DESCRIPTION (provided by applicant): The rise in obesity worldwide parallels a dramatic increase in obesity-associated diseases, most notably type-II diabetes. This disease is predicted to reach epidemic proportions in the next several decades. Thus, understanding the biochemical processes underlying type-II diabetes and identifying new targets for therapeutic intervention are critical for national and world health. Some of the most widely prescribed insulin-sensitizing drugs to treat type-II diabetes belong to the thiazolidinedione (TZD) class of molecules. These drugs were found to also reduce many of the pathologies related to metabolic syndrome including hypertension, abdominal obesity, coronary artery inflammation, multiple sclerosis, Alzheimer's disease and Amyotrophic lateral sclerosis. While the TZDs were originally thought to exert their effects solely through activation of the nuclear transcription factor PPAR¿, it is nw known that many of the beneficial effects are mediated in a PPAR¿-independent manner. The TZDs were recently shown to interact with a novel mitochondrial protein target called mitoNEET. We reported that the protein mitoNEET is a redox-active, pH-labile 2Fe-2S cluster containing protein in the outer mitochondrial membrane. This is the only known Fe-S protein in the outer mitochondrial membrane. In addition, we discovered that MitoNEET plays an important role in iron management under oxidative stress conditions. Miner1, an endoplasmic reticulum homolog of mitoNEET, is important in maintaining health and longevity and interacts with proteins associated with cancer as well as neurodegenerative diseases. These proteins have emerged as important new therapeutic targets in diseases ranging from diabetes to Alzheimer's. The focus of this proposal is the structural, biochemical and functional characterization of this novel protein family. Specifically, we are investigating the molecular determinants of drug binding as a function of changes in oxidation state and asking how drug binding impacts newly discovered protein-protein interactions that are involved in regulating cell survival and death processes. The proposed studies are of both fundamental significance in understanding this protein-drug recognition as well as the identification of novel therapeutics.

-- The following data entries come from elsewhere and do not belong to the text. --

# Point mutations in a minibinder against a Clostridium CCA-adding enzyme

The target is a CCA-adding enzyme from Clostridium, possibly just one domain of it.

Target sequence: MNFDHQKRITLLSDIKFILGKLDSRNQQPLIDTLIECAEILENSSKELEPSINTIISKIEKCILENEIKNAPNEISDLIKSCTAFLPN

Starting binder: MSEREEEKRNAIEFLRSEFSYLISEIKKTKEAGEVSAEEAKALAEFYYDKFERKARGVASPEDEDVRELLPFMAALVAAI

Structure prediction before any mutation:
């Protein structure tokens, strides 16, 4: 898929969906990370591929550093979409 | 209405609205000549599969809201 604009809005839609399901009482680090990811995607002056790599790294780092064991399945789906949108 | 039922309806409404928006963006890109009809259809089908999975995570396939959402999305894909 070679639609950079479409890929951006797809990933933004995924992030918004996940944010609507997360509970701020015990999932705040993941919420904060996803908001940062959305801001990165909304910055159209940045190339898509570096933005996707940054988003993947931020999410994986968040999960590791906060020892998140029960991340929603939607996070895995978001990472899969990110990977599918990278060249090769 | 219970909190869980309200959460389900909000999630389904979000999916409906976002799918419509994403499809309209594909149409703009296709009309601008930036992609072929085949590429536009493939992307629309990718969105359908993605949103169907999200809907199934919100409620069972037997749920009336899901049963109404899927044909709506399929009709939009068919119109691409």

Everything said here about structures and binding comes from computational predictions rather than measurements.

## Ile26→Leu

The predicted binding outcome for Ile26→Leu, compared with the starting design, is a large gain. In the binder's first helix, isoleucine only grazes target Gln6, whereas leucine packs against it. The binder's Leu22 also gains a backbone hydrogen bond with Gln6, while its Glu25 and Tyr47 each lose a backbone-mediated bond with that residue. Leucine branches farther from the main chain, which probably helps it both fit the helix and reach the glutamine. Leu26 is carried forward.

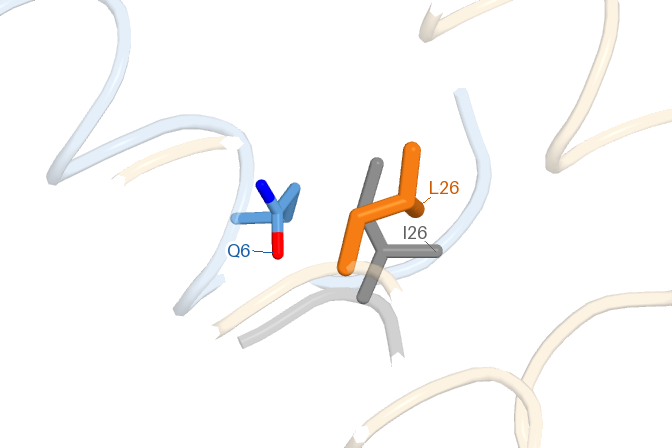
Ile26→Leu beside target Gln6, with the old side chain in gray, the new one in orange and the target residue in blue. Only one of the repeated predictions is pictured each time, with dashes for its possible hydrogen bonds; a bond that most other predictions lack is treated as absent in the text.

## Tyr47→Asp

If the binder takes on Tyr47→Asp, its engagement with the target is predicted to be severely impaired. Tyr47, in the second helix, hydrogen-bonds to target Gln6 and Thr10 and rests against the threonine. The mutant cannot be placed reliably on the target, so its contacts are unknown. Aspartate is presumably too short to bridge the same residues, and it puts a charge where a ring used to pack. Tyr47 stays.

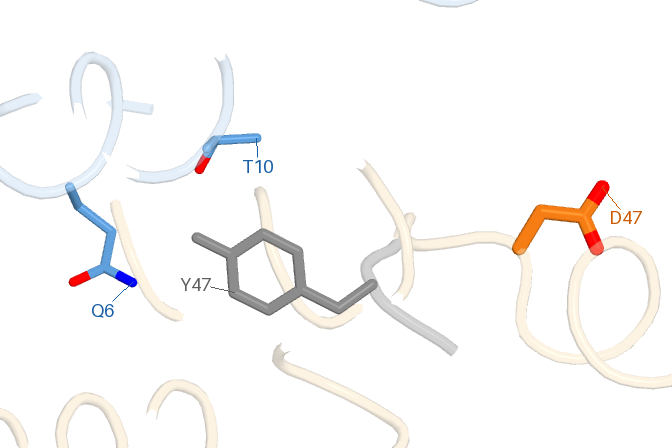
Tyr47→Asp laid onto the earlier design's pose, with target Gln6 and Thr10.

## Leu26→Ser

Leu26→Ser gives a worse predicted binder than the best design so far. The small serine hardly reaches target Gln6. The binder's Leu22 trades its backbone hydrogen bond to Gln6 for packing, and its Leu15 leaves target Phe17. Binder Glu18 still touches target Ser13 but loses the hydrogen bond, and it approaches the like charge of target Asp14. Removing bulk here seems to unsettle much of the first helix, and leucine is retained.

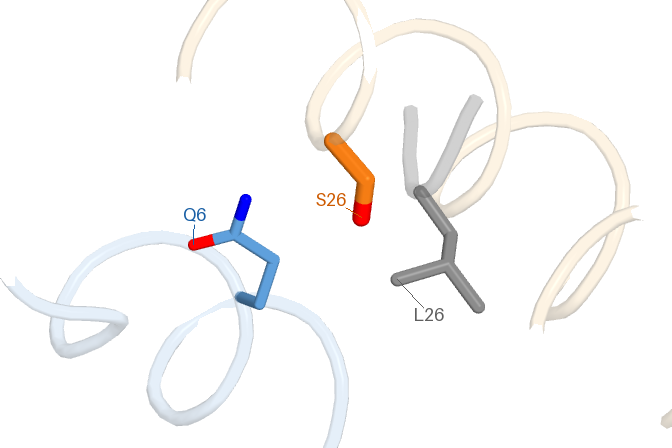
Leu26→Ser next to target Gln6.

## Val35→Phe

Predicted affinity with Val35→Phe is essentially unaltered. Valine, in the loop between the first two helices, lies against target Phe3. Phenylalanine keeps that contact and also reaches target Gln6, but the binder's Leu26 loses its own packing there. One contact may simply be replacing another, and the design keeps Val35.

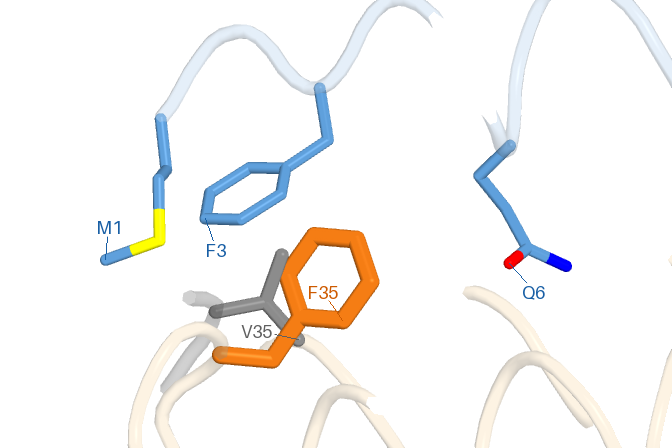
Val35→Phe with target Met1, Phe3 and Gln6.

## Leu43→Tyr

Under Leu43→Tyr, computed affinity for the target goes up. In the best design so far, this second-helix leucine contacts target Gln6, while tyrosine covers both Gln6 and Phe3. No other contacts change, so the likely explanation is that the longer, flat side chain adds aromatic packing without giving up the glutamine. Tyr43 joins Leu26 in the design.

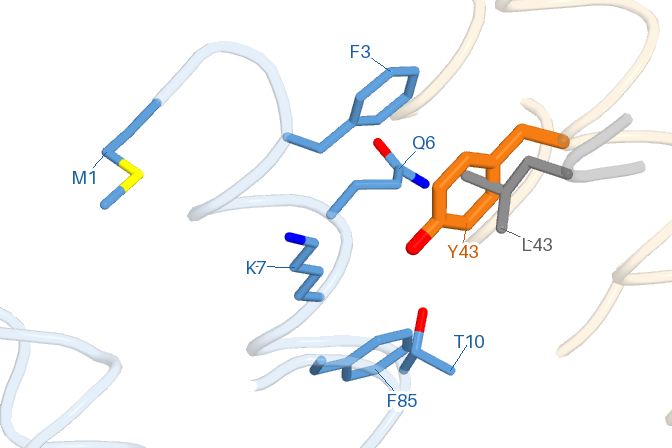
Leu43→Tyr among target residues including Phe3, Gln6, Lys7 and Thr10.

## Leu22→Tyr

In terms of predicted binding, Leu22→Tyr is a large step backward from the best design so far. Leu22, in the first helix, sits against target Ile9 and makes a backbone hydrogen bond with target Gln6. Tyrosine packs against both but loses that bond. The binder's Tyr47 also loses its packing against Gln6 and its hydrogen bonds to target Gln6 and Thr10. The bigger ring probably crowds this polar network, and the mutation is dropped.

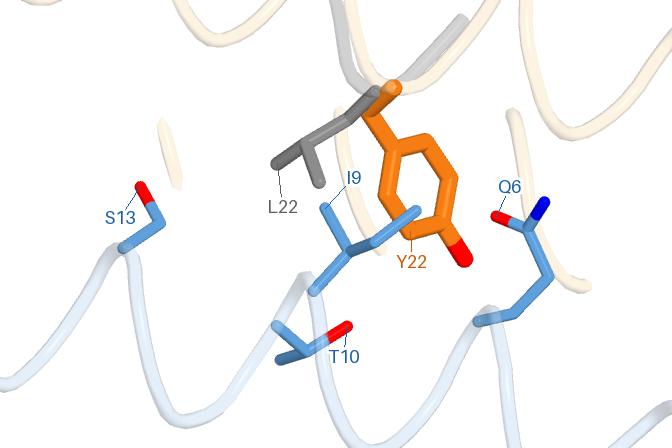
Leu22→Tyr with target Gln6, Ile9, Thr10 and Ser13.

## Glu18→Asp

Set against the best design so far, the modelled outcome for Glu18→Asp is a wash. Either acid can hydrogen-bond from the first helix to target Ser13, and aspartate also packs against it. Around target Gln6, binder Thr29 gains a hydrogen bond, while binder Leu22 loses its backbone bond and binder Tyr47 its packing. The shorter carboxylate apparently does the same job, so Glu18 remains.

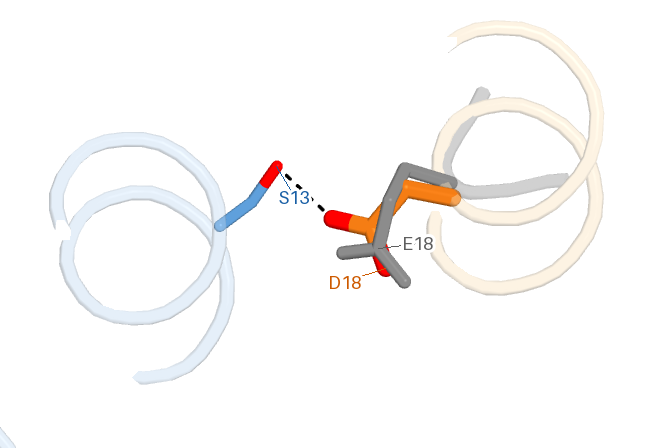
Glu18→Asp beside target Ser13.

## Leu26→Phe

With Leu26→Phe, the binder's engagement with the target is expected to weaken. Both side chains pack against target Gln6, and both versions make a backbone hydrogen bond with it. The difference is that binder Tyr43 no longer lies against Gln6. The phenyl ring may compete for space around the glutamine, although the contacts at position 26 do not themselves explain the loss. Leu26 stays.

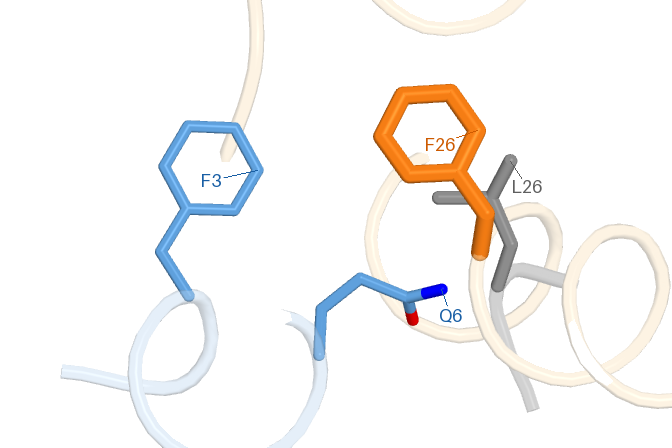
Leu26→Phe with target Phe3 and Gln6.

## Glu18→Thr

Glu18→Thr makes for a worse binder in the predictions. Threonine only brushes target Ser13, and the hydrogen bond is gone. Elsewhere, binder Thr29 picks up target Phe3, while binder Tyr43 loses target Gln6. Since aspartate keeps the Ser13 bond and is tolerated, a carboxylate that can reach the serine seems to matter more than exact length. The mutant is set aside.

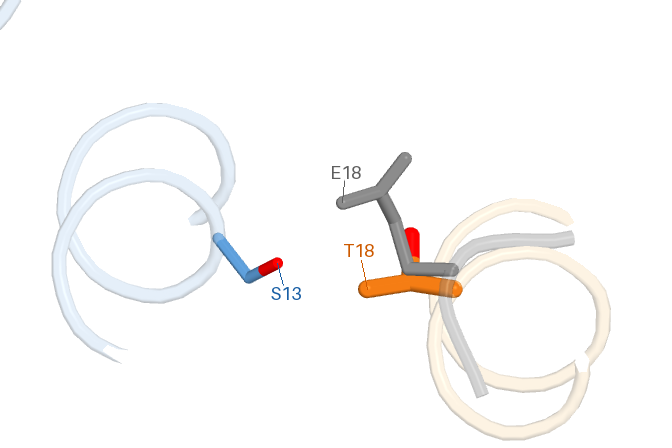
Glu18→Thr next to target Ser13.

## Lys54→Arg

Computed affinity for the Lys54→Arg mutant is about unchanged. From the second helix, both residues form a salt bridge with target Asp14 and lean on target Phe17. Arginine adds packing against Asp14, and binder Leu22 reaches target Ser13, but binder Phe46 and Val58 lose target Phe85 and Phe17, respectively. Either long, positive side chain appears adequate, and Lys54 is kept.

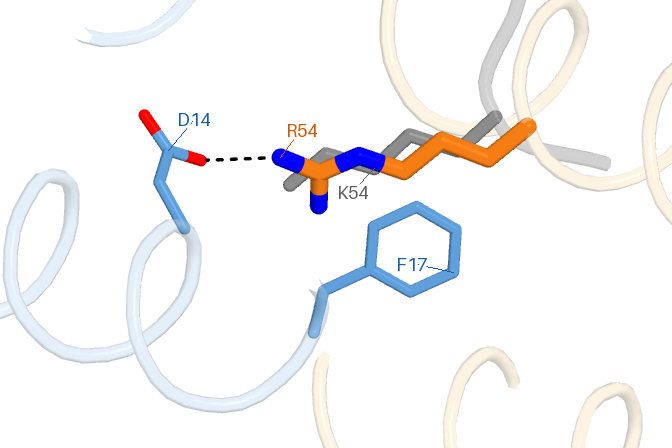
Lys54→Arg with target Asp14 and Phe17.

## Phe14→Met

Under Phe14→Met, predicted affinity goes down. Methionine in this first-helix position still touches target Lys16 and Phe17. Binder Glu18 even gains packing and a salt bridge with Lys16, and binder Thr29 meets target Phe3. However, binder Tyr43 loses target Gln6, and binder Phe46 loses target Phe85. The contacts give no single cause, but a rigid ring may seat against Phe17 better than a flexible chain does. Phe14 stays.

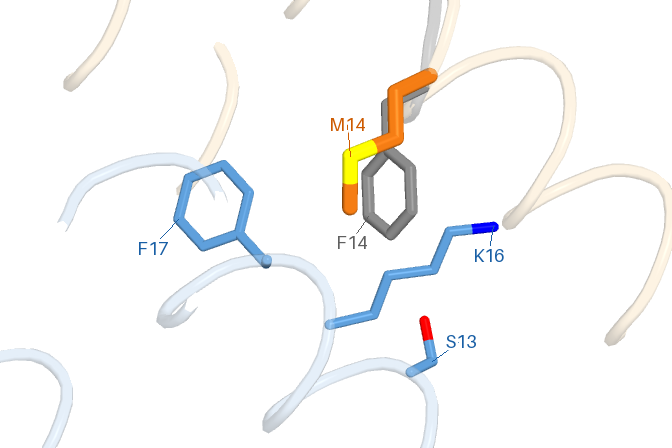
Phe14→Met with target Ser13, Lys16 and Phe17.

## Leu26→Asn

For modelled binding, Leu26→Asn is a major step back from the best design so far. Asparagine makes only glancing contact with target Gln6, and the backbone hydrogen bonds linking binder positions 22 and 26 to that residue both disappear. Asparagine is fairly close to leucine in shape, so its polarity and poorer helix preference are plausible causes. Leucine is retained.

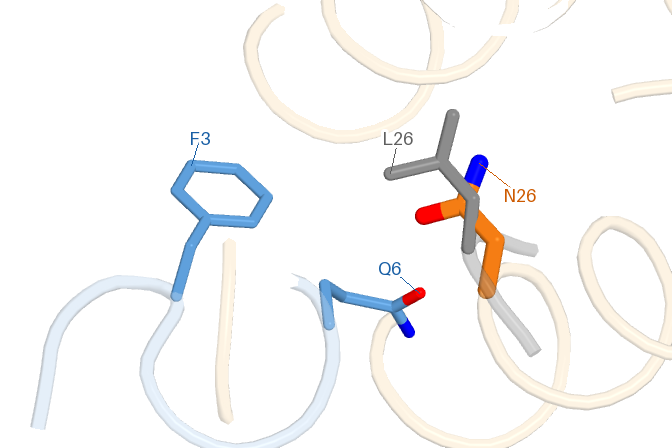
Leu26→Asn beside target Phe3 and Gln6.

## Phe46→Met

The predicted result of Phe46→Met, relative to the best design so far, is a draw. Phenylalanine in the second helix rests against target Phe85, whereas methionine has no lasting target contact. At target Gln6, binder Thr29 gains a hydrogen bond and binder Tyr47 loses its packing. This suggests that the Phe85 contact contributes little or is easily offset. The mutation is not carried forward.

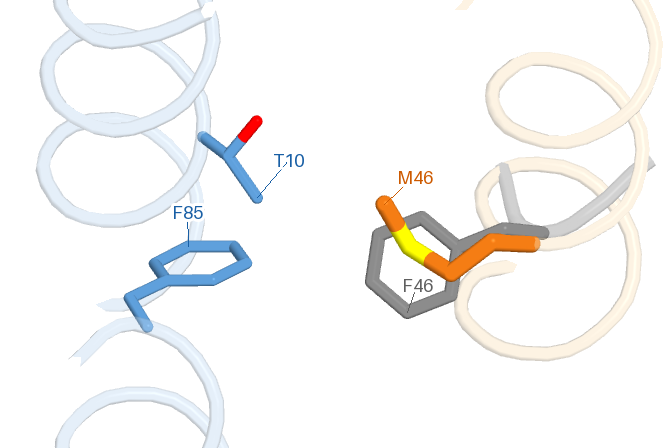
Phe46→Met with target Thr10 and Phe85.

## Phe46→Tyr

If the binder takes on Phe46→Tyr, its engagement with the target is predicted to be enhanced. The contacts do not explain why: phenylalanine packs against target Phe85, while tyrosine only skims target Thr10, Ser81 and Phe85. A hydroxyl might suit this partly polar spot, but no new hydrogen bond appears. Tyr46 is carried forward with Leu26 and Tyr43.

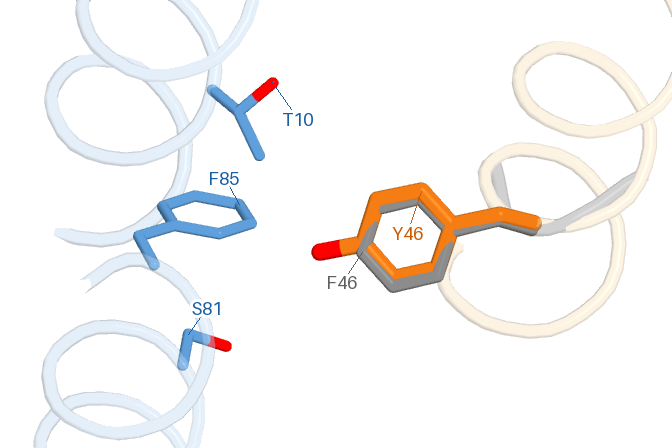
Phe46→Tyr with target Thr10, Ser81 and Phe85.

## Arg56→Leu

描述(申请人提供)：全球肥胖率的上升与肥胖相关疾病的急剧增加同步，最明显的是II型糖尿病。据预测，这种疾病在未来几十年内将达到流行的程度。因此，了解II型糖尿病潜在的生化过程并确定新的治疗干预目标对国家和世界健康至关重要。一些最广泛用于治疗II型糖尿病的胰岛素增敏药物属于噻唑烷二酮(TZD)类分子。这些药物被发现还可以减少与代谢综合征相关的许多病理疾病，包括高血压、腹型肥胖、冠状动脉炎症、多发性硬化症、阿尔茨海默病和肌萎缩侧索硬化症。虽然TZD最初被认为仅通过激活核转录因子PPAR？发挥其作用，但已知许多有益的影响是以PPAR？不依赖的方式介导的。TZD最近被证明与一种名为mitoNEET的新型线粒体蛋白靶标相互作用。我们报道了mitoNEET蛋白是一个氧化还原活性的、pH不稳定的2Fe-2S簇，含有位于线粒体膜外膜的蛋白。这是线粒体膜外膜中唯一已知的铁-S蛋白。此外，我们还发现，在氧化应激条件下，mitoNEET在铁的管理中起着重要作用。Miner1是mitoNEET的内质网同系物，在维持健康和长寿方面非常重要，并与癌症和神经退行性疾病相关的蛋白质相互作用。这些蛋白质已经成为从糖尿病到阿尔茨海默氏症等疾病的重要治疗靶点。这项提议的重点是这种新的结构、生化和功能表征 蛋白质家族。具体地说，我们正在研究药物结合的分子决定因素作为氧化状态变化的函数，并询问药物结合如何影响新发现的参与调节细胞生存和死亡过程的蛋白质-蛋白质相互作用。这个 所提出的研究对于理解这种蛋白质-药物识别以及识别新的治疗方法都具有基础性意义。